Hamar. Jakobsen?
Tjaelde. Hm, hm! Jakobsen will do very well. I know Jakobsen.
Hamar. Oh, he is a very good fellow—we all know that, but in polite society—!
Tjaelde. Hm, hm, hm!—Put him down!
Hamar (writing). Jakobsen. There, then! (Gets up.)
Tjaelde. Now let Skogstad go with the list! Remember, three o'clock punctually! And be quick! (Calls after HAMAR, who is going out.) And come back when you have given him the list! There may be something more to do! (HAMAR goes out by the nearer door. TJAELDE takes a letter out of his pocket.) Ah, of course! Shall I send the balance-sheet to Berent? I am independent of the banks now. Still, I am not out of the wood yet. And, anyway, it is a very pretty balance-sheet! Holst would be sure to see it, and that might be useful—and it might annoy him, too. Besides, if I don't send it, they will think that my promising to send it had put me into a hole, and that Lind had helped me out of it. I risk least by sending it. (HAMAR comes back.) Look here, let him take this letter, too. It is for Mr. Berent, at the Hotel Victoria.
Hamar. Is this an invitation? Because, if it is, we shall be thirteen at table.

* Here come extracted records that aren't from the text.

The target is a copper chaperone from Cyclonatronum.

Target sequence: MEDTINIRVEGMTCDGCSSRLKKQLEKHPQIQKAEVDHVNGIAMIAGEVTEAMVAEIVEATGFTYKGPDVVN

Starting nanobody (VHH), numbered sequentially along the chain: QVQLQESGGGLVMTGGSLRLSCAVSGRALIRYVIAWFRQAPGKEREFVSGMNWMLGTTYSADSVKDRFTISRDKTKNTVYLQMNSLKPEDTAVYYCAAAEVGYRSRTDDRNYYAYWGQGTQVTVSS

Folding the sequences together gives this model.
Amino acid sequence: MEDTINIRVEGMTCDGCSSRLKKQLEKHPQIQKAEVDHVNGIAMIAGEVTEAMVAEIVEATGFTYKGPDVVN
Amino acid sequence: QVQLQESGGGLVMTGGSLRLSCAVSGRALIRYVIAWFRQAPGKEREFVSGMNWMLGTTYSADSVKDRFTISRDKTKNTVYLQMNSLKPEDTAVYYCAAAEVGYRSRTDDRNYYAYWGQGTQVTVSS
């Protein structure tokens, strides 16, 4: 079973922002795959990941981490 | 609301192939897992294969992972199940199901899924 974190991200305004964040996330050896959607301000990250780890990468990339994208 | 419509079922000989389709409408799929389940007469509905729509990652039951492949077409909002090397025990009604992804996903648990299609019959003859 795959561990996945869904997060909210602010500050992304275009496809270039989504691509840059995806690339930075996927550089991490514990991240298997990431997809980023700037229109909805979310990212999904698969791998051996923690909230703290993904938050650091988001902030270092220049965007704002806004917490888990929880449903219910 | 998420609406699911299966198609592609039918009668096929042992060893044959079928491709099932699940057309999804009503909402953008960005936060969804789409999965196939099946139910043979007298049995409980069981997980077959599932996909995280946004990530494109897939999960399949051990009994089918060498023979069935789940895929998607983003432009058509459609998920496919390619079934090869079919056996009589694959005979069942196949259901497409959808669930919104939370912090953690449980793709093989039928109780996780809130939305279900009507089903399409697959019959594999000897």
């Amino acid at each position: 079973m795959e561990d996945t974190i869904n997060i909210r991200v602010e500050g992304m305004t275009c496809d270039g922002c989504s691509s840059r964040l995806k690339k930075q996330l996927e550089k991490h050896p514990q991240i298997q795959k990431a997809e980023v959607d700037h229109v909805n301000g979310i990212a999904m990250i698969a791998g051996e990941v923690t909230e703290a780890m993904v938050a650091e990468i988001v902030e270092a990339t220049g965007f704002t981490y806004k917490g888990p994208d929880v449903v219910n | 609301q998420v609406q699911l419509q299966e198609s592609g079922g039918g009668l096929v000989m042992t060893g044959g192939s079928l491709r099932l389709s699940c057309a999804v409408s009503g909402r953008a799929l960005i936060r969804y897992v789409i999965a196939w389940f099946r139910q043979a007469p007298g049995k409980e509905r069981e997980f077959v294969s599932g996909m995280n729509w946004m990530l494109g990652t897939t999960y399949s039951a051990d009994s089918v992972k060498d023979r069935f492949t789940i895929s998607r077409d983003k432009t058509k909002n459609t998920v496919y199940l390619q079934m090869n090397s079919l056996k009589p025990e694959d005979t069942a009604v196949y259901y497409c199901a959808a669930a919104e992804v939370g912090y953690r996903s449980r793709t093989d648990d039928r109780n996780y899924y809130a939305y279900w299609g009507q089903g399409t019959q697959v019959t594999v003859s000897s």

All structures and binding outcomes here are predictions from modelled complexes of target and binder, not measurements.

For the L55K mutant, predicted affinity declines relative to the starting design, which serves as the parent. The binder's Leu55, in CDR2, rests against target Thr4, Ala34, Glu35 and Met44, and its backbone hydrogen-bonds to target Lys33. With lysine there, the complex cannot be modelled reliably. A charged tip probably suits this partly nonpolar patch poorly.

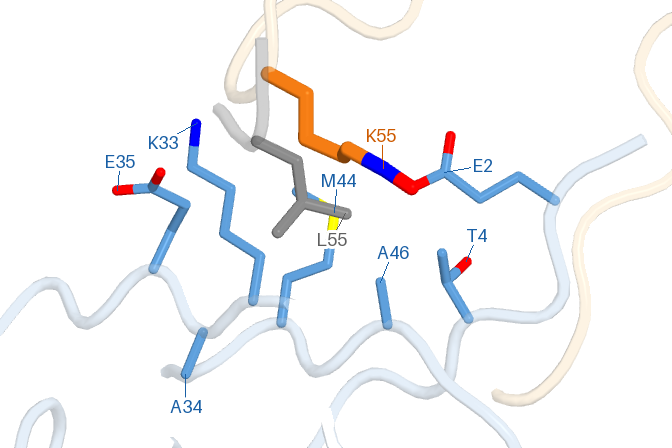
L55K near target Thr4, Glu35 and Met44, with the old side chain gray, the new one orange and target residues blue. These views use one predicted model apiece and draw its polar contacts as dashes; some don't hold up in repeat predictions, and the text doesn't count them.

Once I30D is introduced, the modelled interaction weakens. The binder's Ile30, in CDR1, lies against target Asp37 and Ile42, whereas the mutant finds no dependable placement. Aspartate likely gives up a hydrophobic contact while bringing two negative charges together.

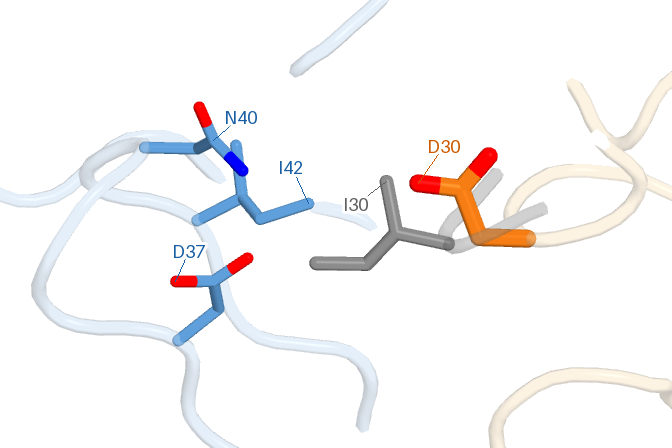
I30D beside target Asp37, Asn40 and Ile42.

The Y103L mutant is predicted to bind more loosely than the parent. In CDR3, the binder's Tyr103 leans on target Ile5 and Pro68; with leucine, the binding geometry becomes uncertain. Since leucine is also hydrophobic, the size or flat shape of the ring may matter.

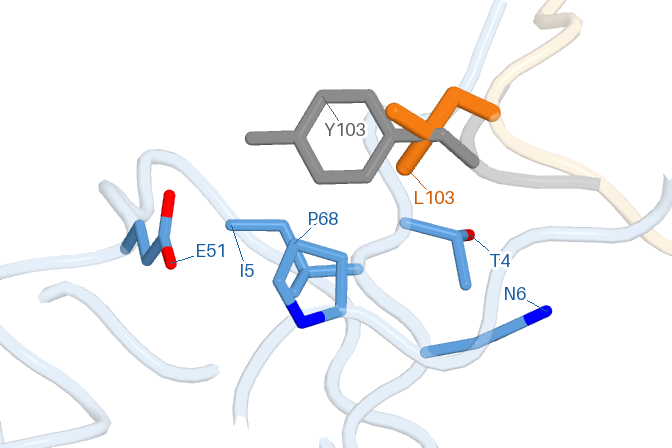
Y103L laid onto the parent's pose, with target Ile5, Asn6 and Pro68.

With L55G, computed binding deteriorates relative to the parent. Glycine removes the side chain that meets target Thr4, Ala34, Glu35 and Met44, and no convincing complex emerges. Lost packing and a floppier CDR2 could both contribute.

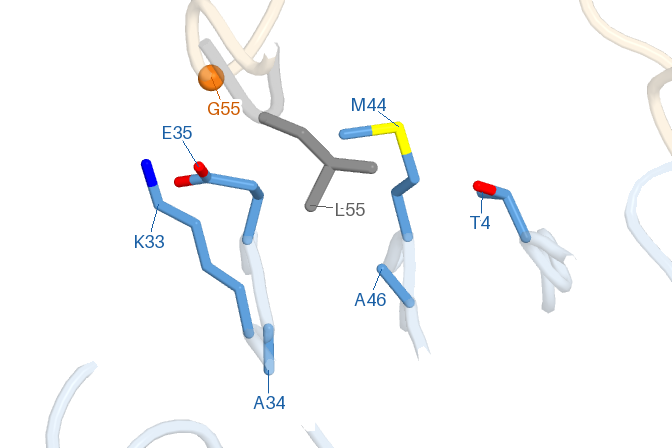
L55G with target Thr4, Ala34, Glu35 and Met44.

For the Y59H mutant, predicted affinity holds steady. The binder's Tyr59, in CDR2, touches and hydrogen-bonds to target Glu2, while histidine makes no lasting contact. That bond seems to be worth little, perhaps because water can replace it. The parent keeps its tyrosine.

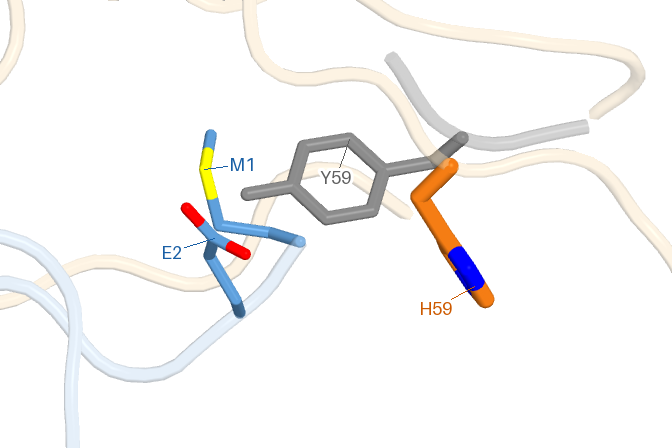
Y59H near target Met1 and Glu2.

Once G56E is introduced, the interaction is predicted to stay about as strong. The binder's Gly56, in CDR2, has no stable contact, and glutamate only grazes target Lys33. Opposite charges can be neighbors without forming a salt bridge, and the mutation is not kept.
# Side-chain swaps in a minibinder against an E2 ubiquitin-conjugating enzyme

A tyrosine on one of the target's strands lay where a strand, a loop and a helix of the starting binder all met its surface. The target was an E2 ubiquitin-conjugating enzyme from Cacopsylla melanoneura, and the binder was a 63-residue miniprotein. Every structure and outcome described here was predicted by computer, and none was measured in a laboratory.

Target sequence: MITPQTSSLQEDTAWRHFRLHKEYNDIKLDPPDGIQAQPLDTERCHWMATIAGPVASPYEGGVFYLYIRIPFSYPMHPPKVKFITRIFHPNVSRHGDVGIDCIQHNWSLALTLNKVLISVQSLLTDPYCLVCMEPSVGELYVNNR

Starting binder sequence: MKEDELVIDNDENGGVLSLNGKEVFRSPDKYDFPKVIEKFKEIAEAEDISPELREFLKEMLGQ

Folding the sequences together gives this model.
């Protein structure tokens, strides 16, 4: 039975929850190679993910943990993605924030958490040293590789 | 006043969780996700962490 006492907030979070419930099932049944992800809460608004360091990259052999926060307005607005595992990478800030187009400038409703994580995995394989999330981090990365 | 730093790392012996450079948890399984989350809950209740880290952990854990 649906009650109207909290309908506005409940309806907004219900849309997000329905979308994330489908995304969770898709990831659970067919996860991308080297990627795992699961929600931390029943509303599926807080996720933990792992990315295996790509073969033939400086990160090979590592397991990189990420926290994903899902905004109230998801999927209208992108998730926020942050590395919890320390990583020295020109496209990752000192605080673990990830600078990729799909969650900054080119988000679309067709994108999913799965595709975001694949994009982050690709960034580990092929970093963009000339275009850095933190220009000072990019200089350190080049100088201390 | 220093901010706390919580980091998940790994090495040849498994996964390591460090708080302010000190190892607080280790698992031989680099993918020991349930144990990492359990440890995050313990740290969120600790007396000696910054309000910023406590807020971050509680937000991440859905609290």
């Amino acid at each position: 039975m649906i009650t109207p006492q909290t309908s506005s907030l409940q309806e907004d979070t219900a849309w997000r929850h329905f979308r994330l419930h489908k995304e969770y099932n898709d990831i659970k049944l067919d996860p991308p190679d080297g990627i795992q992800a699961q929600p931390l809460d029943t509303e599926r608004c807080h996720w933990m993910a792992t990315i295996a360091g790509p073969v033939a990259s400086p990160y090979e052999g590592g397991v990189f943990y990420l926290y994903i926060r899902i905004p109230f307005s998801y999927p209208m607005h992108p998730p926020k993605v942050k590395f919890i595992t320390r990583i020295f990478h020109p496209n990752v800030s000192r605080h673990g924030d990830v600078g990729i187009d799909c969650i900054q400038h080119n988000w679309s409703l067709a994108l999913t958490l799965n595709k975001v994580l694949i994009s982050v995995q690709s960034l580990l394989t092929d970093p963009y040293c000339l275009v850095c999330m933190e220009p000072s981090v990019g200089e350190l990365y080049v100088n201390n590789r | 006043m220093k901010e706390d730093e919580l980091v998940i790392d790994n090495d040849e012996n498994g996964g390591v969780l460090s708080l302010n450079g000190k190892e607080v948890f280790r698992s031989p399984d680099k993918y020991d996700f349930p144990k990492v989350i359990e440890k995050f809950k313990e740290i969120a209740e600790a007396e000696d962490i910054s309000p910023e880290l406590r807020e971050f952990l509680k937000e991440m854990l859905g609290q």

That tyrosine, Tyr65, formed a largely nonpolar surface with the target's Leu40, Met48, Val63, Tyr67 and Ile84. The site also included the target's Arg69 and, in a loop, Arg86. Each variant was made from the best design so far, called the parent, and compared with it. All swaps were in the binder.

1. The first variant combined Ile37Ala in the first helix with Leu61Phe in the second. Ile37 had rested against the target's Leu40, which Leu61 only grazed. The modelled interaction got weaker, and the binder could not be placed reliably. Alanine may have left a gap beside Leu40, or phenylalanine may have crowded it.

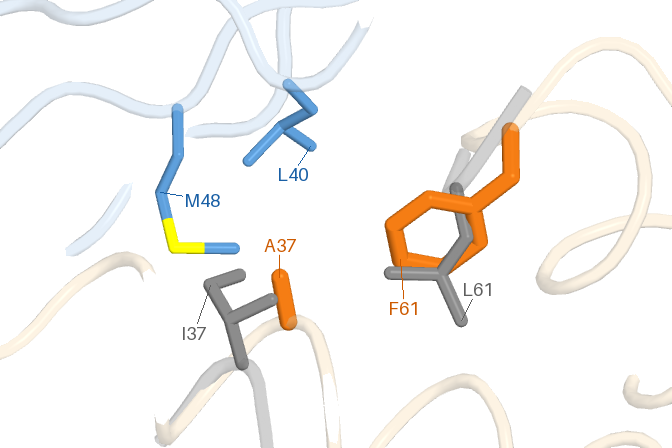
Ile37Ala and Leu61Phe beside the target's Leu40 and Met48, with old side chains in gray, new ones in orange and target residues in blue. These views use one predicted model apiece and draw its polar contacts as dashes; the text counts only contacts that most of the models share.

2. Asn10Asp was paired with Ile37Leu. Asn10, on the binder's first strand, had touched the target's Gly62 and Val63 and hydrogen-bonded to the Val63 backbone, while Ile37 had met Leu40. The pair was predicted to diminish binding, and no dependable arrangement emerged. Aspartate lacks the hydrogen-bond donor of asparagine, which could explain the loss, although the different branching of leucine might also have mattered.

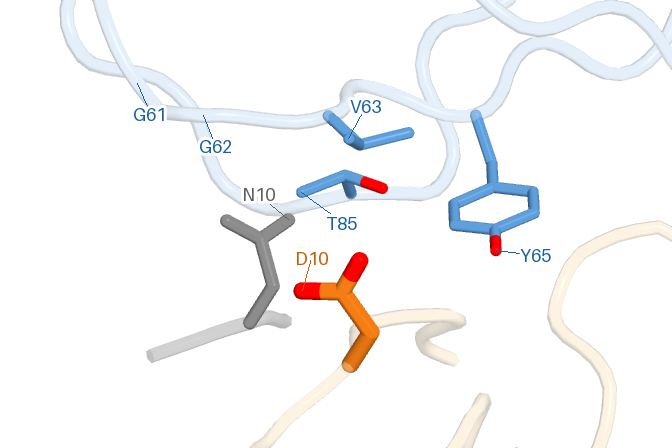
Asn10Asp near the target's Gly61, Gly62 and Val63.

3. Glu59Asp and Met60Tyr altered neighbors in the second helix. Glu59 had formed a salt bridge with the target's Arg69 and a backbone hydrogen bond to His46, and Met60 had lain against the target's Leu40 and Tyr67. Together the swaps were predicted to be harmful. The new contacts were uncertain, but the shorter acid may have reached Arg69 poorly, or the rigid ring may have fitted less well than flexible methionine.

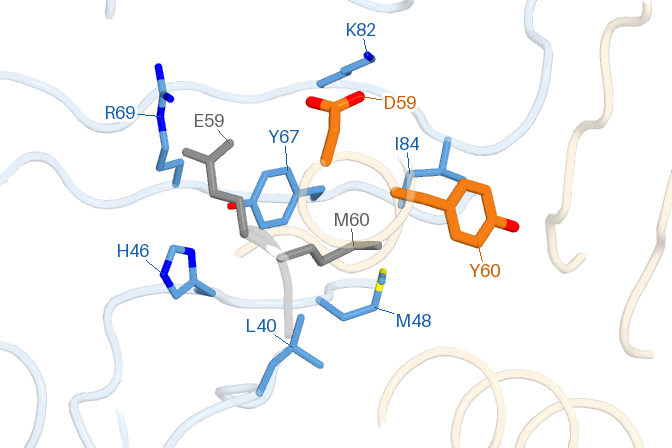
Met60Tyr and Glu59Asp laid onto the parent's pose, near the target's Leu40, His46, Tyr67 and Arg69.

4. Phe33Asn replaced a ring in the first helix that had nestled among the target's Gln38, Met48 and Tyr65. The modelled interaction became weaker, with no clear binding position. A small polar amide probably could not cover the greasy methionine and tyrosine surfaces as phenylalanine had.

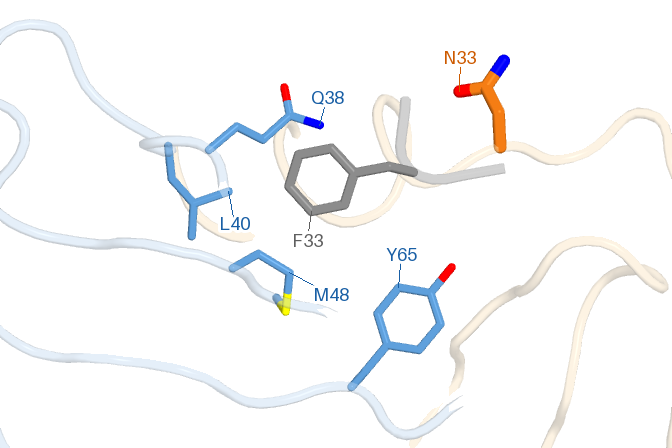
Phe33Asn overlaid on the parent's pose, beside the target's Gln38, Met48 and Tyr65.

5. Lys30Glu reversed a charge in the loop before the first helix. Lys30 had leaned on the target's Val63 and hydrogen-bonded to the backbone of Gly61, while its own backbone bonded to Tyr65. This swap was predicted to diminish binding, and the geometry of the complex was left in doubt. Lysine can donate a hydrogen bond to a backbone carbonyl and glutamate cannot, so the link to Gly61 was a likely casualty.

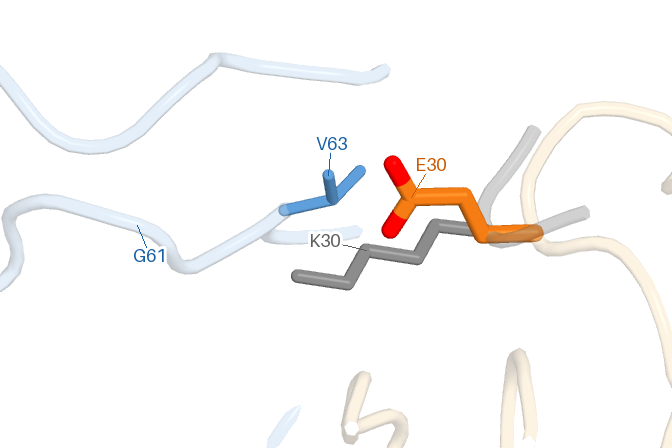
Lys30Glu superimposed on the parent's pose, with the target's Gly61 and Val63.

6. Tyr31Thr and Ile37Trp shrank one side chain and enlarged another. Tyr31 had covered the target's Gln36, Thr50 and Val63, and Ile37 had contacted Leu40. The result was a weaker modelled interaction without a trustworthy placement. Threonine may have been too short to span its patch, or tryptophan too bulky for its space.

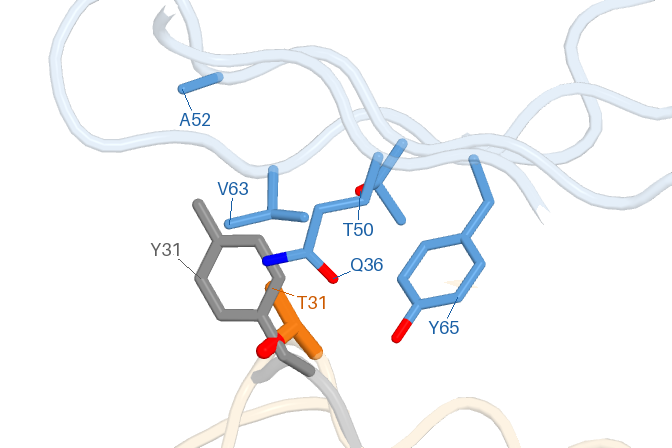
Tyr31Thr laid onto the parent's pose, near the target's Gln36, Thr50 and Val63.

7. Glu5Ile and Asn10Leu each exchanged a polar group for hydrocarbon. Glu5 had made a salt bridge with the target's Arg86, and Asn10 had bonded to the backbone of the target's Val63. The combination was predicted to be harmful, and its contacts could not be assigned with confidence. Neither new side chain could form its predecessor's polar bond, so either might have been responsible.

Tjaelde. It is not an invitation. Be quick, before he goes. (HAMAR goes out again.) Oh, if only it succeeds! Lind is the sort of man one can persuade—and I must, I must persuade him! (Looks at his watch.) I have four whole hours to do it in. I have never felt so hopeful—not for a long time. (Is lost in thought; then says quietly:) After all, sometimes a crisis is a good thing—like a big wave that carries one on!—They have all had their suspicions aroused now, and are all ready to get into a panic. (Sighs.) If only I could get safely out of my difficulties without any one's suspecting it!—Oh, this anxious fear, night and day!—all this mystery, these shifts, these concealments, this farce I have to keep up! I go about my business as if I were in a dream. (Despairingly.) This shall be the last time—my last performance of this sort! No more of it!—I only need a helping hand now, and I have got it! But have I got it? that is the question. Oh! if only, after this, I could know what it was to have a good night's sleep and to wake in the morning free from anxiety!—to join them at meals with an easy conscience!—come home in the evening and feel that it was all done with! If only I had something to take my stand upon that I could call my own—really and truly my own! I hardly dare to believe that there is a chance—I have so often been disappointed! (HAMAR comes back.)
Hamar. There—that's done!
Tjaelde. Good Lord, what about a salute from our cannon? We must give him a salute!